Great Oaks Dean Forest Hospice Good

All reports

Inspection report

Date of Inspection: 13 December 2013
Date of Publication: 25 December 2013
Inspection Report published 25 December 2013 PDF | 86 KB

People should get safe and coordinated care when they move between different services (outcome 6)

Meeting this standard

We checked that people who use this service

  • Receive safe and coordinated care, treatment and support where more than one provider is involved, or they are moved between services.

How this check was done

We looked at the personal care or treatment records of people who use the service, carried out a visit on 13 December 2013, observed how people were being cared for and talked with people who use the service. We talked with staff.

Our judgement

People’s health, safety and welfare was protected when more than one provider was involved in their care and treatment, or when they moved between different services. This was because the provider worked in co-operation with others. The provider routinely worked with other providers and coordinated services to ensure that people's needs were met in a positive and joined-up way.

Reasons for our judgement

People’s health, safety and welfare was protected when more than one provider was involved in their care and treatment, or when they moved between different services. This was because the provider worked in co-operation with others. Our review demonstrated that the provider worked exceptionally well with other providers and agencies. This began at the ‘outreach visit’, which was the service’s first contact with the person and continued throughout the person’s care. We observed that details of other agencies involved in supporting the person, including roles and contact numbers of individual support staff, were recorded for reference.

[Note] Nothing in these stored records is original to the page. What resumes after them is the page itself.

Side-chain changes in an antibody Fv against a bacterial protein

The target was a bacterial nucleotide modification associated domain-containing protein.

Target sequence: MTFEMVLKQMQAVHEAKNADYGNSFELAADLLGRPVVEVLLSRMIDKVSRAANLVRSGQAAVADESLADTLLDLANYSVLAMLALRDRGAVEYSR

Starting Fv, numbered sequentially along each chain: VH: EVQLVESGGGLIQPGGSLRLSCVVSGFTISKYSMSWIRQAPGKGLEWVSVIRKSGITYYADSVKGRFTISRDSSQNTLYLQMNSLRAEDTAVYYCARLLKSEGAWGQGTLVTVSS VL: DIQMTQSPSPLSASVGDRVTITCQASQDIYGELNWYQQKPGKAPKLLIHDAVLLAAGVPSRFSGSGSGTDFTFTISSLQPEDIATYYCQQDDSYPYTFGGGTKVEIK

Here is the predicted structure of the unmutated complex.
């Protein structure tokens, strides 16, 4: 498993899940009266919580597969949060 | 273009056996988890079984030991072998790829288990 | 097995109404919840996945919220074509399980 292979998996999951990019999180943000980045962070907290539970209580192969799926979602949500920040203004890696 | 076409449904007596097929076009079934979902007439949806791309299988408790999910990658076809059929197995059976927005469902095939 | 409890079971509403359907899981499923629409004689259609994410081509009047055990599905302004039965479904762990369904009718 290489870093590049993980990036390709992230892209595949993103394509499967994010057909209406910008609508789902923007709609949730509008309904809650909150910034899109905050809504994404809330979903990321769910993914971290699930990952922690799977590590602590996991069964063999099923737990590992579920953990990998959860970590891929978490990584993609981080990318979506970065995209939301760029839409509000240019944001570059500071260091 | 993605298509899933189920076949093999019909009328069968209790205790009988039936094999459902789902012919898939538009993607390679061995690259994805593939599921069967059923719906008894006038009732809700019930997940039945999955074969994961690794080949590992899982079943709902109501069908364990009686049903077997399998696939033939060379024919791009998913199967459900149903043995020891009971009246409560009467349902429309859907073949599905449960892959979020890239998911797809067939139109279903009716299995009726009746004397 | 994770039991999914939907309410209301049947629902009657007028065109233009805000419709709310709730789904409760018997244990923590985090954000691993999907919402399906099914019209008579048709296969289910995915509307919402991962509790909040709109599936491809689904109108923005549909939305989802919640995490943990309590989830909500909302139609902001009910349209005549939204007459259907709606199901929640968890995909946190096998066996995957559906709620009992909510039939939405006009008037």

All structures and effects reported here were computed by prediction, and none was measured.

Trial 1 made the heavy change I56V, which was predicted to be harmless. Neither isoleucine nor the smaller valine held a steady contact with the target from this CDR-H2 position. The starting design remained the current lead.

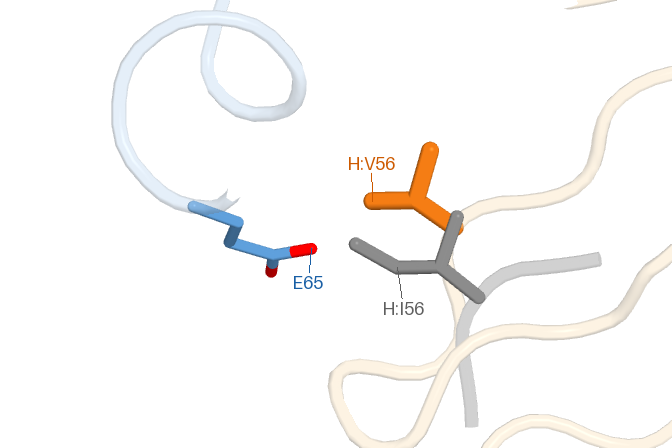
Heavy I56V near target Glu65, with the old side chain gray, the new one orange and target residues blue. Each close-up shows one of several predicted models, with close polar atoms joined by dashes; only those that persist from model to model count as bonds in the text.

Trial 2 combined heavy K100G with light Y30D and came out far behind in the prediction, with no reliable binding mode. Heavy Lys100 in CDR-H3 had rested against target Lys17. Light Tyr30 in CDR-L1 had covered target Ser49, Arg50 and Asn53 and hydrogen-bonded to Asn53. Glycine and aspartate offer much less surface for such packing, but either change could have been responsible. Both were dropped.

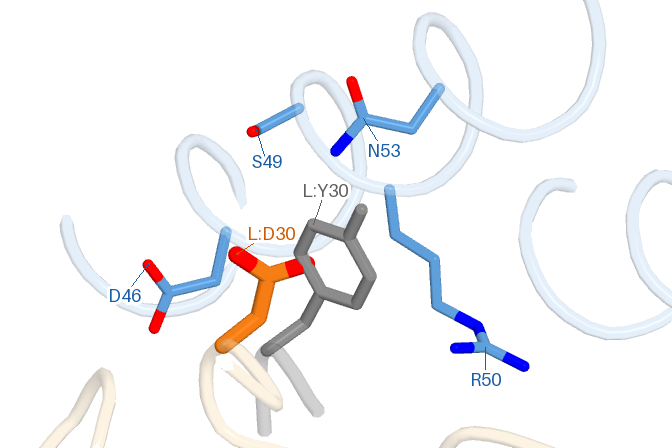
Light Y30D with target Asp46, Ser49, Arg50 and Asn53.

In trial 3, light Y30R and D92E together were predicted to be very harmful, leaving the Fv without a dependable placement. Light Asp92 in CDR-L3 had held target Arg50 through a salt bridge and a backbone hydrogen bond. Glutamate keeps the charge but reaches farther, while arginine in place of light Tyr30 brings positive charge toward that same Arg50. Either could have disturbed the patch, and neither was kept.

Following referral, information about each person’s medical care and treatment was obtained from their GP. This was necessary as the GP was not always the referrer. Feedback was routinely given to the referrer about what support Great Oaks had agreed to provide. When people declined consent for emergency care to be provided to them, they were referred to their GP to discuss putting a Do Not Attempt Resuscitation (DNAR) agreement in place. When an agreement was in place a copy of the ‘yellow form’ had been obtained from the GP. The ‘yellow form’ was the agreed format for DNAR decisions recognised by emergency services.

We spoke with one person about how Great Oaks worked with other care providers, they said, “They talk to each other and try to work together”. A staff member said. “They tie lots of strands together.” Staff told us that when a change in someone’s needs was identified they contacted the appropriate health or social care provider to discuss this. For example, a change to pain relieving medication was needed so Hospice at Home staff liaised with district nurses from Gloucestershire Care Services NHS Trust to arrange this. We saw evidence that joint meetings had been held with the person, Great Oaks staff and representatives/ allied health professionals from other providers. NHS and other specialist providers, including Clinical Nurse Specialist (CNS) Community Specialist Palliative Care nurses (formerly known as Macmillan nurses), also held clinics at the Day Hospice. These arrangements meant that people who used the service could access specialist and hospice care in one place and the services they received were ‘joined-up’.